Whilst some still prefer instead to align themselves with Andrew Collins and his compelling work on the constellation of Cygnus. Collins proposes that the pyramids at Giza were designed to mirror the setting primary wing stars of the swan in the constellation of Cygnus, and not Orion. These ‘sky ground correlation’ examples relate to a country that lies between the African and Asian continents, therefore if an interesting and strong example arose from a European context, this would be far more preferable.

As noted above, I discovered such an example from the Netherlands (published as a Phd thesis in 2004) and it was only whilst researching A Ritual Landscape Considered: Cosmography and Anglo Saxon Ship Burials that I came across it in 2014, ten years after was it was published, and six years after Seven Wonders was completed. Since this time, I have been fortunate enough to be in regular correspondence with Dr Linda Therkorn, senior researcher in the Faculty of Humanities, Archaeology at the University of Amsterdam.
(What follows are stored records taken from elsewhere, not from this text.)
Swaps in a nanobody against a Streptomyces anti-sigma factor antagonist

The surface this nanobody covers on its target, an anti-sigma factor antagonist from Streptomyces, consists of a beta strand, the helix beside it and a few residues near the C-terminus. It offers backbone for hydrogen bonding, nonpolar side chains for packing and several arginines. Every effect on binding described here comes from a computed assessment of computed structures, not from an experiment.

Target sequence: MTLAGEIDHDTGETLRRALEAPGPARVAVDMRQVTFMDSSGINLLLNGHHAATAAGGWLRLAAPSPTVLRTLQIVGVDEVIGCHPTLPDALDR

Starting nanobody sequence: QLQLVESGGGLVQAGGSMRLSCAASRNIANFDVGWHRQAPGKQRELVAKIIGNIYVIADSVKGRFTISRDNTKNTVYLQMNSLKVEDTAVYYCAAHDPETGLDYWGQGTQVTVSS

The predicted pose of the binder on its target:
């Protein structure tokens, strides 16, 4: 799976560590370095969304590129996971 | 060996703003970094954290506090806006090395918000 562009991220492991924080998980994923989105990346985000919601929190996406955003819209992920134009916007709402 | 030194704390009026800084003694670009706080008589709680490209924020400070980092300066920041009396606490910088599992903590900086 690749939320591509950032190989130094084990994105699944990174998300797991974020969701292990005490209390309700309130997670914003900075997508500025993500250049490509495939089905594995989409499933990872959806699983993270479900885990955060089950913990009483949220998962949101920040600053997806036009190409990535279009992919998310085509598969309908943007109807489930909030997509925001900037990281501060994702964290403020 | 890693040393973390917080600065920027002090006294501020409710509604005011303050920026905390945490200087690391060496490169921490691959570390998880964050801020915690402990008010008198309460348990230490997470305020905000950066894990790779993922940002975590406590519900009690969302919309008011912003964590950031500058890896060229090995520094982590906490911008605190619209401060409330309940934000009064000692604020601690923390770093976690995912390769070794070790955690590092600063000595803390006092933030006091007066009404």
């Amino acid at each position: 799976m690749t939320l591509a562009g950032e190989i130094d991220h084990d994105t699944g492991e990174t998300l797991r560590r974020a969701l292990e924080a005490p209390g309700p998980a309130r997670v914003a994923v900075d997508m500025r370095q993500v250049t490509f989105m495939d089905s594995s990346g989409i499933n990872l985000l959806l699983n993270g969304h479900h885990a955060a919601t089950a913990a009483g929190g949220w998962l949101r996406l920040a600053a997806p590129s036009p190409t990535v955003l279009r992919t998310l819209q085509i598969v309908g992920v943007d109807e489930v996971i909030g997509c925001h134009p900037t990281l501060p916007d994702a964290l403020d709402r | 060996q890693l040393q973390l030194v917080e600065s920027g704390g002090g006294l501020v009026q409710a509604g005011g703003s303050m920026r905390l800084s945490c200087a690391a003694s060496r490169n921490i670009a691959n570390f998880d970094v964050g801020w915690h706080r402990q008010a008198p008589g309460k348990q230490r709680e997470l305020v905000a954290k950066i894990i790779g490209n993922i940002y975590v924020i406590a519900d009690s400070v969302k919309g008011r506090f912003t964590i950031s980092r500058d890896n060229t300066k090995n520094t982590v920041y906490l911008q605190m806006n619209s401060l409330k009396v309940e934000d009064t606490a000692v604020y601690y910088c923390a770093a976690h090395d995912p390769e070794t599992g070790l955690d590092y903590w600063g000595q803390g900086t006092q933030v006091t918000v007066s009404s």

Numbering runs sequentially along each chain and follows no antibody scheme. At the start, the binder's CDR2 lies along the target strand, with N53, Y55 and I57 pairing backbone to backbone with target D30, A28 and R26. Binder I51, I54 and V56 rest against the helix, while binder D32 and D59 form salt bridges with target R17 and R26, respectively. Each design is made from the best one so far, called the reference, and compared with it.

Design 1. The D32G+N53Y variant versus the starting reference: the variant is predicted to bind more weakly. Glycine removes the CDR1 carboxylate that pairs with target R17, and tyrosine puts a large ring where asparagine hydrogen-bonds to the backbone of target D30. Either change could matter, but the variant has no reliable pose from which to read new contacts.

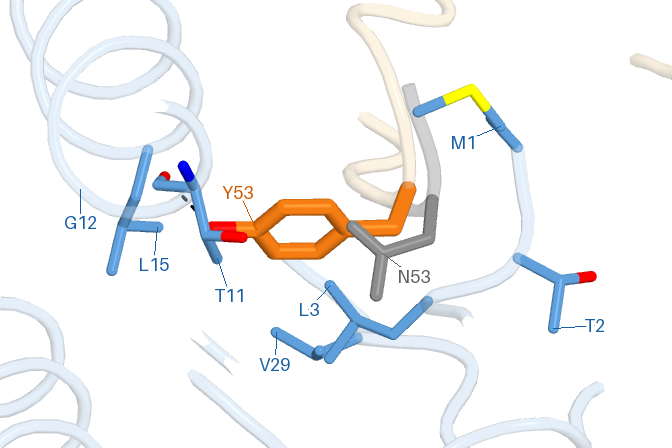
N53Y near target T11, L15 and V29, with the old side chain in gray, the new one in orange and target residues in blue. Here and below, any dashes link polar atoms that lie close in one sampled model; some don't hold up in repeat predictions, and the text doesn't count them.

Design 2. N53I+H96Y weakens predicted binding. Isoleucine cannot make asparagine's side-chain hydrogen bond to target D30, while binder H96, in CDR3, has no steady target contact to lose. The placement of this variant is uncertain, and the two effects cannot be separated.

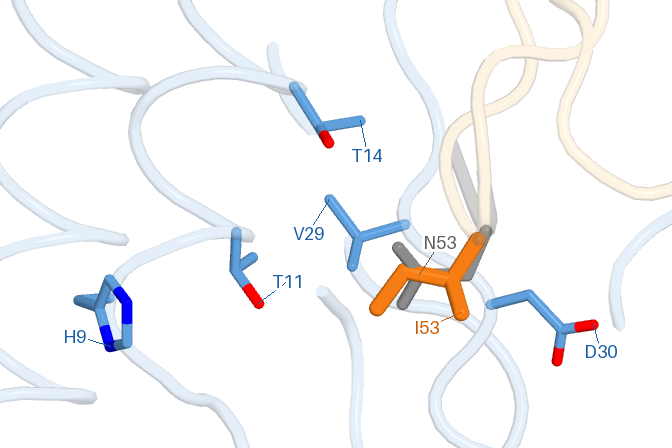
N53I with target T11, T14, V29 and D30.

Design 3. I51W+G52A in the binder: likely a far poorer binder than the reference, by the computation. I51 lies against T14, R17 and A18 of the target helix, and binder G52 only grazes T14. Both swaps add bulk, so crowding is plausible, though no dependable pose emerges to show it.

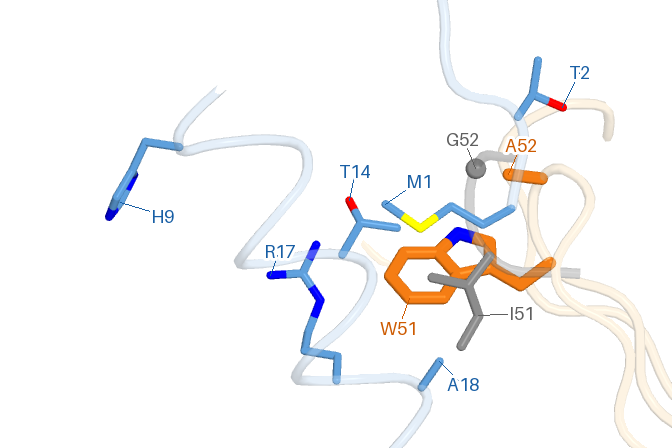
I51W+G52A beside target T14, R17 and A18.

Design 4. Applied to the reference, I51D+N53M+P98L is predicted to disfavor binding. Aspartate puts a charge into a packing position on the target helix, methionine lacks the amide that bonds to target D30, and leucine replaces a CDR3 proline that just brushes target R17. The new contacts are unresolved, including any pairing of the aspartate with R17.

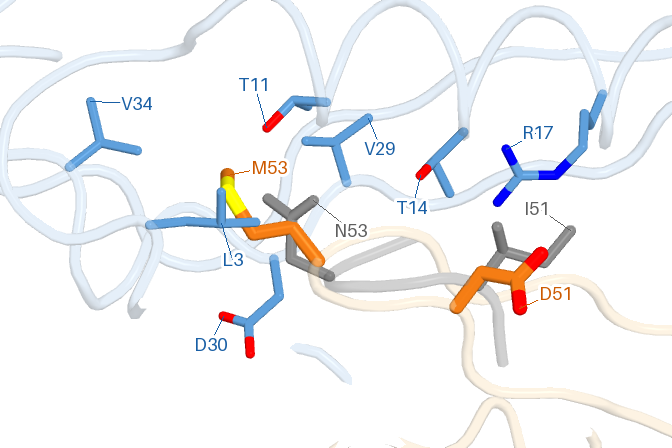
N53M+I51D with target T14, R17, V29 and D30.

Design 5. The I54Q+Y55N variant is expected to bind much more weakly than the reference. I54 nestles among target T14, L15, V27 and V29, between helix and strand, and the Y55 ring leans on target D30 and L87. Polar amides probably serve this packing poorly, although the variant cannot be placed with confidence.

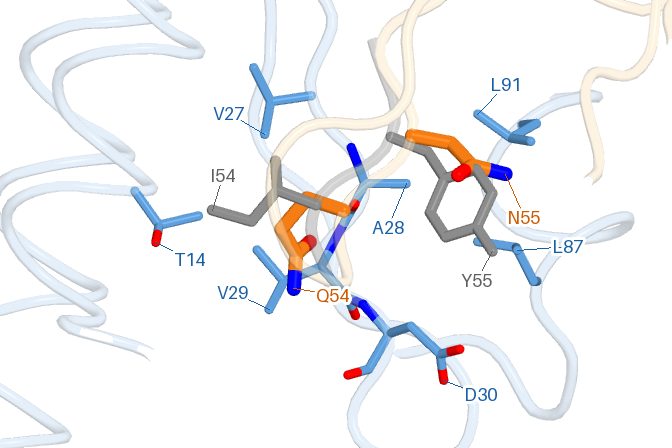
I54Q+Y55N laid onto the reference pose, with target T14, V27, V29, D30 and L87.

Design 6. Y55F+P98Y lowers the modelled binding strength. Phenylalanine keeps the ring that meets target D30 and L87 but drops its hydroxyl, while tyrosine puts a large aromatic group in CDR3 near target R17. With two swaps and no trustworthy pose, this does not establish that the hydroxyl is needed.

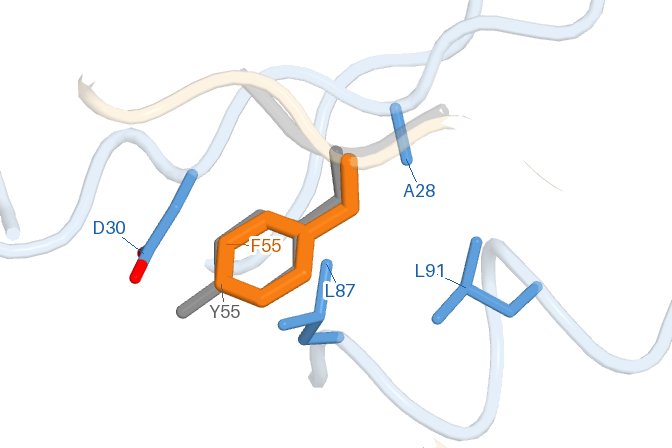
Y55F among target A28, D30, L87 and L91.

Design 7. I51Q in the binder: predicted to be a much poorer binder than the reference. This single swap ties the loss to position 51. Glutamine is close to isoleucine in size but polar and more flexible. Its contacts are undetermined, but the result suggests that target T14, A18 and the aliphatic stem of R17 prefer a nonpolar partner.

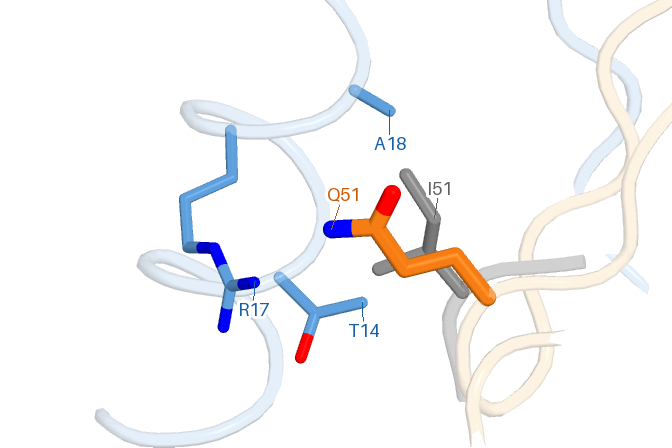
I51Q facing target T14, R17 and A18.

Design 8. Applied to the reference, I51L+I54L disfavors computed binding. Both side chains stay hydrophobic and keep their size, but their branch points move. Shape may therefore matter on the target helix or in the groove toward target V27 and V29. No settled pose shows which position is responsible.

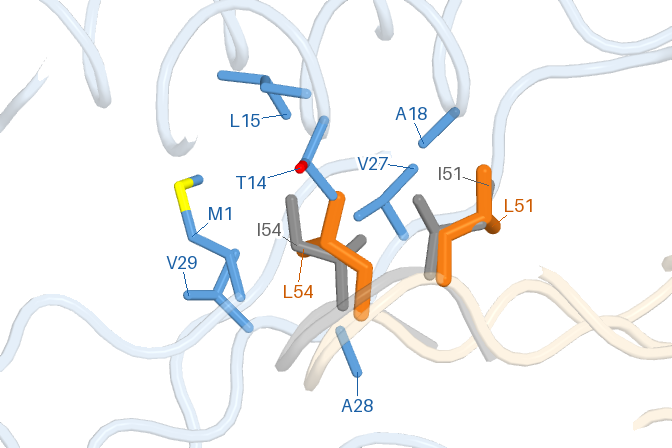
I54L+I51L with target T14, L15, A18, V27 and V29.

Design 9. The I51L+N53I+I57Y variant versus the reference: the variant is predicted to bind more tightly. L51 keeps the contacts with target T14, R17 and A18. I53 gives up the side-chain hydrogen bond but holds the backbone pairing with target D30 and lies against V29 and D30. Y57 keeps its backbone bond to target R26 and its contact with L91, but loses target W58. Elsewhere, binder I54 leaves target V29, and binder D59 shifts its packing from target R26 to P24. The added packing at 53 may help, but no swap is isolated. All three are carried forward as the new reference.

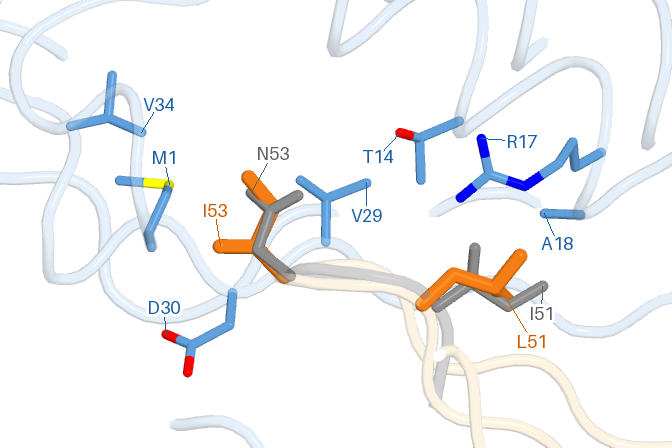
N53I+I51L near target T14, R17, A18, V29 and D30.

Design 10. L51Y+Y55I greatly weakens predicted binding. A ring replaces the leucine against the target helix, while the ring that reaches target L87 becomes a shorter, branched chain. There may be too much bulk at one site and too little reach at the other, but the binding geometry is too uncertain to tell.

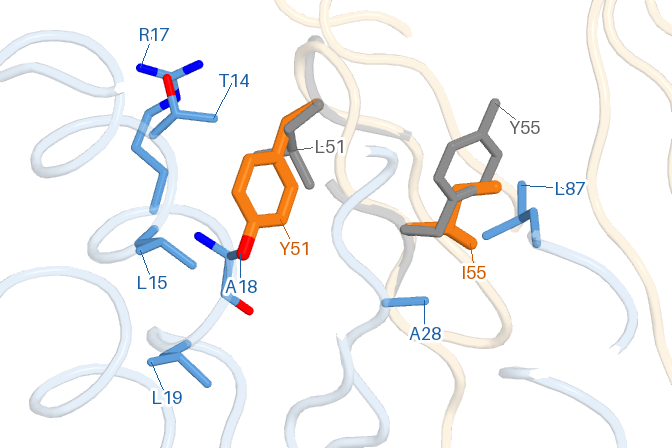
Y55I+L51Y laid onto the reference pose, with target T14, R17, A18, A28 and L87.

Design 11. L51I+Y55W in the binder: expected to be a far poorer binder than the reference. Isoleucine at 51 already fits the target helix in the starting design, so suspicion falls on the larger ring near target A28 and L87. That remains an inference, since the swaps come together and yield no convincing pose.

Therkorn documented a landscape of the sky dating from between 600 B.C. – 350 A.D. and found that settlement formations revealed deposits in burial pits that related large scale patterns, forming shapes that represented the stars, creating recognizable patterns of the constellations.

Throughout the 69 shallow and deep pits that were excavated, it was found that over centuries, inhabitants maintained a designated ritual practice and long standing tradition of depositing leaves, wood, twigs, pots, rope, bundles of bones, animals and humans.

Analysis of the pits revealed that the deposits had a direct symbolic association, by that, I mean that they represented and mirrored their celestial counterpart on the ground i.e. a horse’s hoof / foot / bone, buried to mark the hoof of the constellation Horse / Pegasus or part of a cows skull, buried in the spot to represent the head of the constellation Taurus.

A second reason was the need to recognise the importance of Göbekli Tepe, an archaeological site in the Southeastern Anatolia Region of Turkey that houses at least twenty stone temples and arguably the worlds oldest megaliths, known to date 6,000 years older than Stonehenge. German archaeologist Klaus Schmidt led a team between 1995 until his death in 2014 unearthing T-shaped pillars up to 6m (20 ft) in height, weighing as much as 20 tons. Fitted into sockets hewn out of the bedrock, the site was abandoned and deliberately buried in 7370 B.C. having been in use since 9130 B.C. and is the oldest living architectural temple discovered that clearly demonstrates a sophisticated preoccupation with the stars.

Each time a geometrical form is produced, an expression of the universal oneness is made. It is at once unique in time and place and also timeless and transcendent, representing the particular and the universal.